--- Instructions to follow ---
Every record below is to be retyped exactly, with the pictures left out.

--- Records shown ---
*** Begin section ***

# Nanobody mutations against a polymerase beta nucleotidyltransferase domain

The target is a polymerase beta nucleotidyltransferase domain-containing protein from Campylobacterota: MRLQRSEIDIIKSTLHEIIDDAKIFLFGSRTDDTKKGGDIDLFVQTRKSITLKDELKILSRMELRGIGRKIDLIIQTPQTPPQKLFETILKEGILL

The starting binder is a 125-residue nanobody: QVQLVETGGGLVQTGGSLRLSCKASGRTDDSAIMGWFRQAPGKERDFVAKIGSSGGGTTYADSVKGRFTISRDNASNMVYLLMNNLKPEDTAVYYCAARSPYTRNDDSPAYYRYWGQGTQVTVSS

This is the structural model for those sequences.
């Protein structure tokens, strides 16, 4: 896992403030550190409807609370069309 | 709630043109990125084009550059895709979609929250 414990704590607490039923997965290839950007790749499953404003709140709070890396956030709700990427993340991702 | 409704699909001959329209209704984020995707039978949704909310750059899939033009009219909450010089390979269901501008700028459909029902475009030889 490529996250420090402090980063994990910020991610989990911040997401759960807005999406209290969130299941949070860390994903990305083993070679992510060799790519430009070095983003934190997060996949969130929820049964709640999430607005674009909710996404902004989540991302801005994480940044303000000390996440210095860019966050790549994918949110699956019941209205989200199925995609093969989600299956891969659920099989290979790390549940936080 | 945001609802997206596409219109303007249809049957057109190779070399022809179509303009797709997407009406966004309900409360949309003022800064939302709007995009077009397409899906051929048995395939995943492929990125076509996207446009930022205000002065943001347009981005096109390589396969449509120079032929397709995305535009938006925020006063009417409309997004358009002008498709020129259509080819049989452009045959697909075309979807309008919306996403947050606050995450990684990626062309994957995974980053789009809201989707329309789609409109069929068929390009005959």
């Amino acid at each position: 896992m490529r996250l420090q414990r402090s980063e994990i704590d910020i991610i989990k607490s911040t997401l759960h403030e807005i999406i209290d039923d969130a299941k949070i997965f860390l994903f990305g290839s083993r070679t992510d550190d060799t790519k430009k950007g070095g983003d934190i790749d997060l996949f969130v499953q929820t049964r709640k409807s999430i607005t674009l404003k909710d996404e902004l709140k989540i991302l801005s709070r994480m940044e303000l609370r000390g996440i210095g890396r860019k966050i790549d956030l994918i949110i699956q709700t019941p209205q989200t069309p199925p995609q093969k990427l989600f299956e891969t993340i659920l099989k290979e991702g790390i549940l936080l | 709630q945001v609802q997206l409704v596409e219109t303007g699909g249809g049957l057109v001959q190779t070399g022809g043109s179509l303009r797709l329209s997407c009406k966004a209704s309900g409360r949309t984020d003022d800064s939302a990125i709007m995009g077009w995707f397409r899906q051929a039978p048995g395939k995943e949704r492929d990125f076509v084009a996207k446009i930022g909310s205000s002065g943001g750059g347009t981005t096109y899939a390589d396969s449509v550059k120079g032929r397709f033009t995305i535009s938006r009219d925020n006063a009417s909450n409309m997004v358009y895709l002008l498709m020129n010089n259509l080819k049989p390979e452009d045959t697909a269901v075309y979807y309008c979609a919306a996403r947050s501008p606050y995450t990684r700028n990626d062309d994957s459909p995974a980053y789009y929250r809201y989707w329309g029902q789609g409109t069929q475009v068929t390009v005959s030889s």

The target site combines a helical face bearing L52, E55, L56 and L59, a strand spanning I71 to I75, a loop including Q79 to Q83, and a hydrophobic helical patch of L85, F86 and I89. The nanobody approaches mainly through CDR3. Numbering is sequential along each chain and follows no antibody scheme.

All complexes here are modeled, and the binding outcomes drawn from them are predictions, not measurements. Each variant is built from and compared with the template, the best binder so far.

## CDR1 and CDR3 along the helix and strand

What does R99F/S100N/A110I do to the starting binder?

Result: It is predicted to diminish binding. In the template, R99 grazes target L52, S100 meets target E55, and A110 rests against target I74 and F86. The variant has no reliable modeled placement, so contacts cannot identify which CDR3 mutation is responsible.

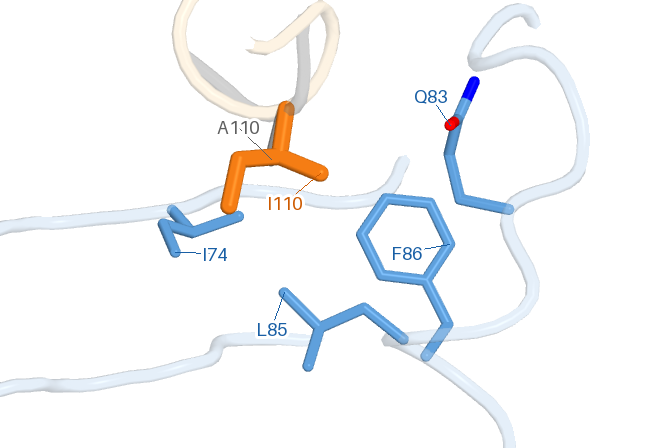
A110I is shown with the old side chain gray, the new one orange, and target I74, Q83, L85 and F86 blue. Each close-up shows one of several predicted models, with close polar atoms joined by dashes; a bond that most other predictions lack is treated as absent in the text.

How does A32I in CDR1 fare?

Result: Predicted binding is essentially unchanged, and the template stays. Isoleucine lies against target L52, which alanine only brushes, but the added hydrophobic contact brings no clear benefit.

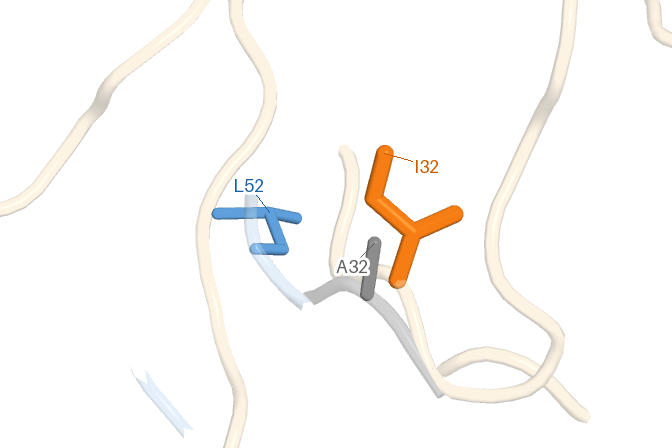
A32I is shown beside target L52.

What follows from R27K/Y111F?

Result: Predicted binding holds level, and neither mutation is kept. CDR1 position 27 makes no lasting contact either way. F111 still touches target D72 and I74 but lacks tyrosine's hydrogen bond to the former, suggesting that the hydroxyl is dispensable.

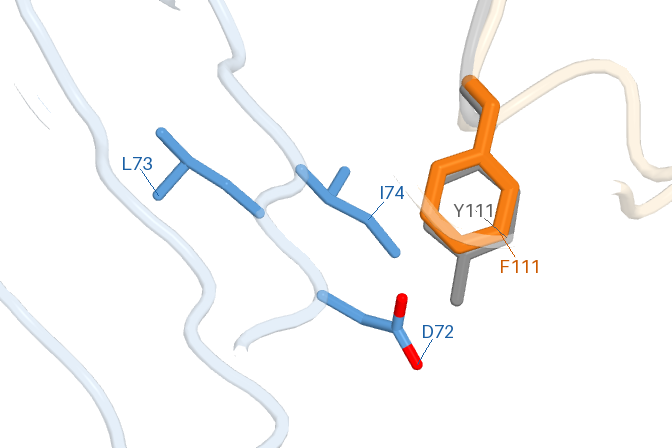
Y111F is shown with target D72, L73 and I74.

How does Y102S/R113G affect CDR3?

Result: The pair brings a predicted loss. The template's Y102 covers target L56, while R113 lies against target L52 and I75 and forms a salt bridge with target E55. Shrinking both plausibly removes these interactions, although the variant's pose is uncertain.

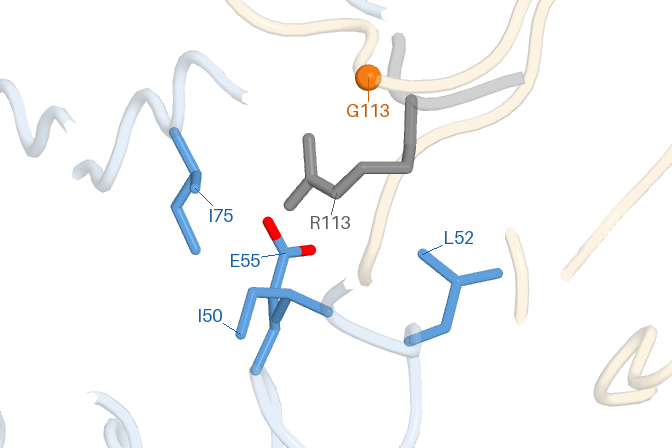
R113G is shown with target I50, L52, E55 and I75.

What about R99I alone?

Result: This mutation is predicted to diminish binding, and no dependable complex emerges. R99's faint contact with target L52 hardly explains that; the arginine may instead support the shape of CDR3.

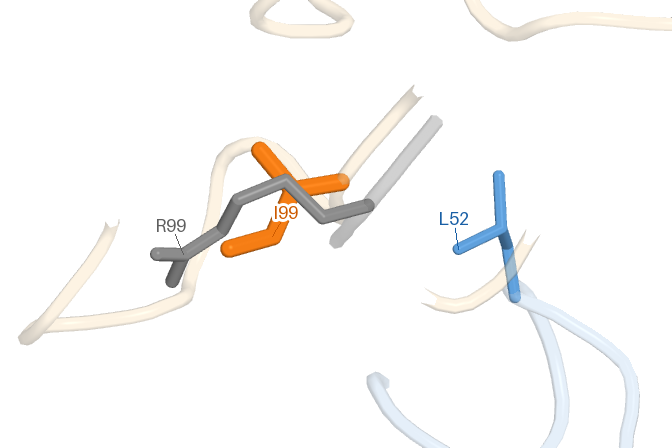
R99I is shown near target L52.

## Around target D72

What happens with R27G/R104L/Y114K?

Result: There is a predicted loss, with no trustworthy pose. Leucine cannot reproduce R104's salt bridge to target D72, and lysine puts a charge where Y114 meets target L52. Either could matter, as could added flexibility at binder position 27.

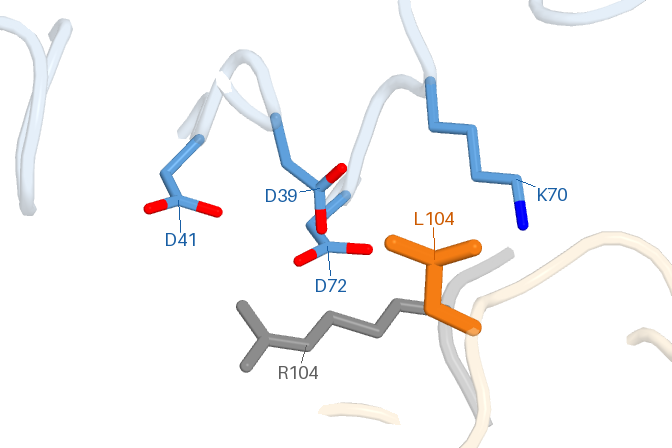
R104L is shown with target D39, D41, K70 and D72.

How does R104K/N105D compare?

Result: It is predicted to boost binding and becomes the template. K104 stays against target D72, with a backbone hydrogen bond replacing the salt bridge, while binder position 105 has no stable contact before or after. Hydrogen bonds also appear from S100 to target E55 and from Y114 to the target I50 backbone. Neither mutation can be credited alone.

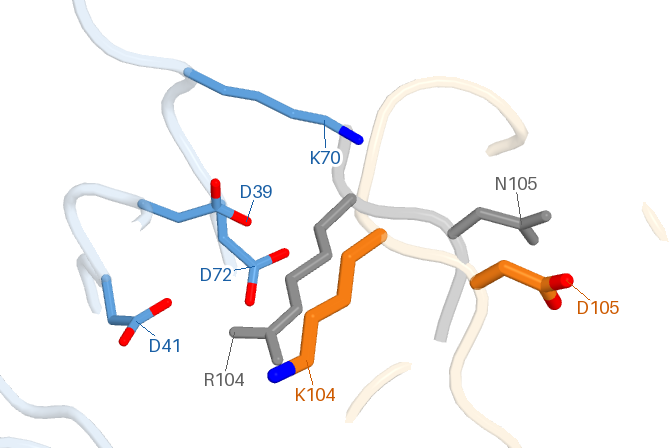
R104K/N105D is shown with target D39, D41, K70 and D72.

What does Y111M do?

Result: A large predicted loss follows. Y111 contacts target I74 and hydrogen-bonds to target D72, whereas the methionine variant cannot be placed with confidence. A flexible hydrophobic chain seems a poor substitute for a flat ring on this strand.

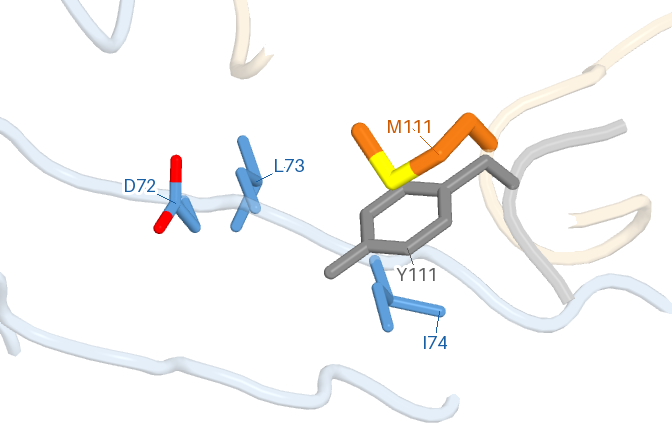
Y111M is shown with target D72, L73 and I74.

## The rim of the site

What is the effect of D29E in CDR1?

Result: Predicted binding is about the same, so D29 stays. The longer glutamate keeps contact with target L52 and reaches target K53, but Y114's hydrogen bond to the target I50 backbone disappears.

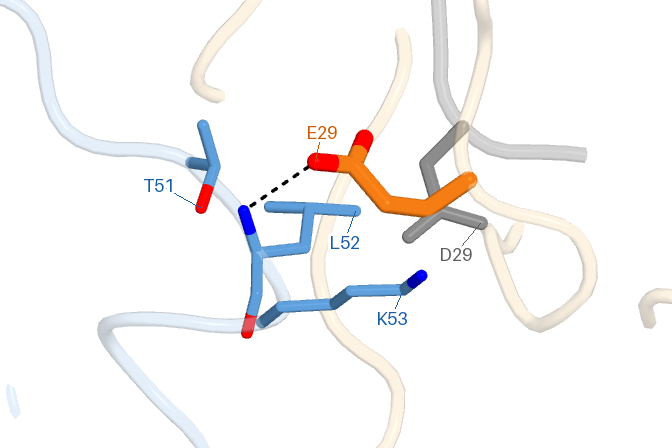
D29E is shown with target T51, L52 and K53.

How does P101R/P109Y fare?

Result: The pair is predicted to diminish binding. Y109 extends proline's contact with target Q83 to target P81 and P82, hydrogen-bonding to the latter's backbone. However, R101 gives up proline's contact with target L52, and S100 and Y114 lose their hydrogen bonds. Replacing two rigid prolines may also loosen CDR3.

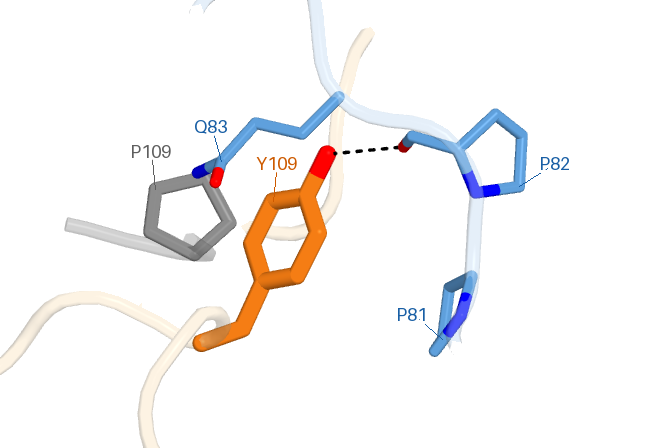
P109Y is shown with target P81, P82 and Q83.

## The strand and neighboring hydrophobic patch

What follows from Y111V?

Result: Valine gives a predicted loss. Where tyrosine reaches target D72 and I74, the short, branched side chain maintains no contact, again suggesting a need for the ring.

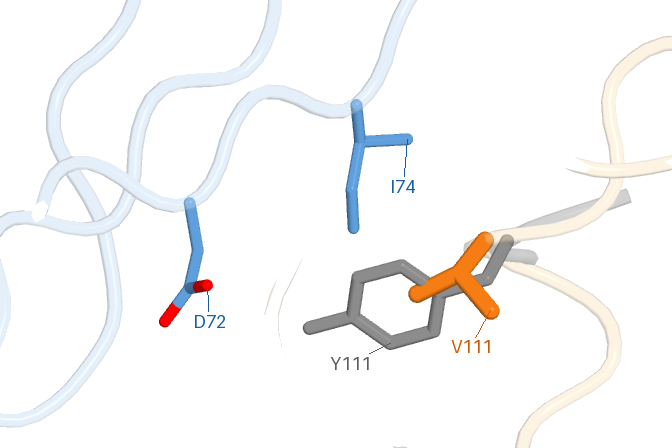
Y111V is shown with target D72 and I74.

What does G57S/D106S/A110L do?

*** End section ***

--- Response area ---
# Nanobody mutations against a polymerase beta nucleotidyltransferase domain

The target is a polymerase beta nucleotidyltransferase domain-containing protein from Campylobacterota: MRLQRSEIDIIKSTLHEIIDDAKIFLFGSRTDDTKKGGDIDLFVQTRKSITLKDELKILSRMELRGIGRKIDLIIQTPQTPPQKLFETILKEGILL

The starting binder is a 125-residue nanobody: QVQLVETGGGLVQTGGSLRLSCKASGRTDDSAIMGWFRQAPGKERDFVAKIGSSGGGTTYADSVKGRFTISRDNASNMVYLLMNNLKPEDTAVYYCAARSPYTRNDDSPAYYRYWGQGTQVTVSS

This is the structural model for those sequences.
């Protein structure tokens, strides 16, 4: 896992403030550190409807609370069309 | 709630043109990125084009550059895709979609929250 414990704590607490039923997965290839950007790749499953404003709140709070890396956030709700990427993340991702 | 409704699909001959329209209704984020995707039978949704909310750059899939033009009219909450010089390979269901501008700028459909029902475009030889 490529996250420090402090980063994990910020991610989990911040997401759960807005999406209290969130299941949070860390994903990305083993070679992510060799790519430009070095983003934190997060996949969130929820049964709640999430607005674009909710996404902004989540991302801005994480940044303000000390996440210095860019966050790549994918949110699956019941209205989200199925995609093969989600299956891969659920099989290979790390549940936080 | 945001609802997206596409219109303007249809049957057109190779070399022809179509303009797709997407009406966004309900409360949309003022800064939302709007995009077009397409899906051929048995395939995943492929990125076509996207446009930022205000002065943001347009981005096109390589396969449509120079032929397709995305535009938006925020006063009417409309997004358009002008498709020129259509080819049989452009045959697909075309979807309008919306996403947050606050995450990684990626062309994957995974980053789009809201989707329309789609409109069929068929390009005959």
């Amino acid at each position: 896992m490529r996250l420090q414990r402090s980063e994990i704590d910020i991610i989990k607490s911040t997401l759960h403030e807005i999406i209290d039923d969130a299941k949070i997965f860390l994903f990305g290839s083993r070679t992510d550190d060799t790519k430009k950007g070095g983003d934190i790749d997060l996949f969130v499953q929820t049964r709640k409807s999430i607005t674009l404003k909710d996404e902004l709140k989540i991302l801005s709070r994480m940044e303000l609370r000390g996440i210095g890396r860019k966050i790549d956030l994918i949110i699956q709700t019941p209205q989200t069309p199925p995609q093969k990427l989600f299956e891969t993340i659920l099989k290979e991702g790390i549940l936080l | 709630q945001v609802q997206l409704v596409e219109t303007g699909g249809g049957l057109v001959q190779t070399g022809g043109s179509l303009r797709l329209s997407c009406k966004a209704s309900g409360r949309t984020d003022d800064s939302a990125i709007m995009g077009w995707f397409r899906q051929a039978p048995g395939k995943e949704r492929d990125f076509v084009a996207k446009i930022g909310s205000s002065g943001g750059g347009t981005t096109y899939a390589d396969s449509v550059k120079g032929r397709f033009t995305i535009s938006r009219d925020n006063a009417s909450n409309m997004v358009y895709l002008l498709m020129n010089n259509l080819k049989p390979e452009d045959t697909a269901v075309y979807y309008c979609a919306a996403r947050s501008p606050y995450t990684r700028n990626d062309d994957s459909p995974a980053y789009y929250r809201y989707w329309g029902q789609g409109t069929q475009v068929t390009v005959s030889s």

The target site combines a helical face bearing L52, E55, L56 and L59, a strand spanning I71 to I75, a loop including Q79 to Q83, and a hydrophobic helical patch of L85, F86 and I89. The nanobody approaches mainly through CDR3. Numbering is sequential along each chain and follows no antibody scheme.

All complexes here are modeled, and the binding outcomes drawn from them are predictions, not measurements. Each variant is built from and compared with the template, the best binder so far.

## CDR1 and CDR3 along the helix and strand

What does R99F/S100N/A110I do to the starting binder?

Result: It is predicted to diminish binding. In the template, R99 grazes target L52, S100 meets target E55, and A110 rests against target I74 and F86. The variant has no reliable modeled placement, so contacts cannot identify which CDR3 mutation is responsible.

A110I is shown with the old side chain gray, the new one orange, and target I74, Q83, L85 and F86 blue. Each close-up shows one of several predicted models, with close polar atoms joined by dashes; a bond that most other predictions lack is treated as absent in the text.

How does A32I in CDR1 fare?

Result: Predicted binding is essentially unchanged, and the template stays. Isoleucine lies against target L52, which alanine only brushes, but the added hydrophobic contact brings no clear benefit.

A32I is shown beside target L52.

What follows from R27K/Y111F?

Result: Predicted binding holds level, and neither mutation is kept. CDR1 position 27 makes no lasting contact either way. F111 still touches target D72 and I74 but lacks tyrosine's hydrogen bond to the former, suggesting that the hydroxyl is dispensable.

Y111F is shown with target D72, L73 and I74.

How does Y102S/R113G affect CDR3?

Result: The pair brings a predicted loss. The template's Y102 covers target L56, while R113 lies against target L52 and I75 and forms a salt bridge with target E55. Shrinking both plausibly removes these interactions, although the variant's pose is uncertain.

R113G is shown with target I50, L52, E55 and I75.

What about R99I alone?

Result: This mutation is predicted to diminish binding, and no dependable complex emerges. R99's faint contact with target L52 hardly explains that; the arginine may instead support the shape of CDR3.

R99I is shown near target L52.

## Around target D72

What happens with R27G/R104L/Y114K?

Result: There is a predicted loss, with no trustworthy pose. Leucine cannot reproduce R104's salt bridge to target D72, and lysine puts a charge where Y114 meets target L52. Either could matter, as could added flexibility at binder position 27.

R104L is shown with target D39, D41, K70 and D72.

How does R104K/N105D compare?

Result: It is predicted to boost binding and becomes the template. K104 stays against target D72, with a backbone hydrogen bond replacing the salt bridge, while binder position 105 has no stable contact before or after. Hydrogen bonds also appear from S100 to target E55 and from Y114 to the target I50 backbone. Neither mutation can be credited alone.

R104K/N105D is shown with target D39, D41, K70 and D72.

What does Y111M do?

Result: A large predicted loss follows. Y111 contacts target I74 and hydrogen-bonds to target D72, whereas the methionine variant cannot be placed with confidence. A flexible hydrophobic chain seems a poor substitute for a flat ring on this strand.

Y111M is shown with target D72, L73 and I74.

## The rim of the site

What is the effect of D29E in CDR1?

Result: Predicted binding is about the same, so D29 stays. The longer glutamate keeps contact with target L52 and reaches target K53, but Y114's hydrogen bond to the target I50 backbone disappears.

D29E is shown with target T51, L52 and K53.

How does P101R/P109Y fare?

Result: The pair is predicted to diminish binding. Y109 extends proline's contact with target Q83 to target P81 and P82, hydrogen-bonding to the latter's backbone. However, R101 gives up proline's contact with target L52, and S100 and Y114 lose their hydrogen bonds. Replacing two rigid prolines may also loosen CDR3.

P109Y is shown with target P81, P82 and Q83.

## The strand and neighboring hydrophobic patch

What follows from Y111V?

Result: Valine gives a predicted loss. Where tyrosine reaches target D72 and I74, the short, branched side chain maintains no contact, again suggesting a need for the ring.

Y111V is shown with target D72 and I74.

What does G57S/D106S/A110L do?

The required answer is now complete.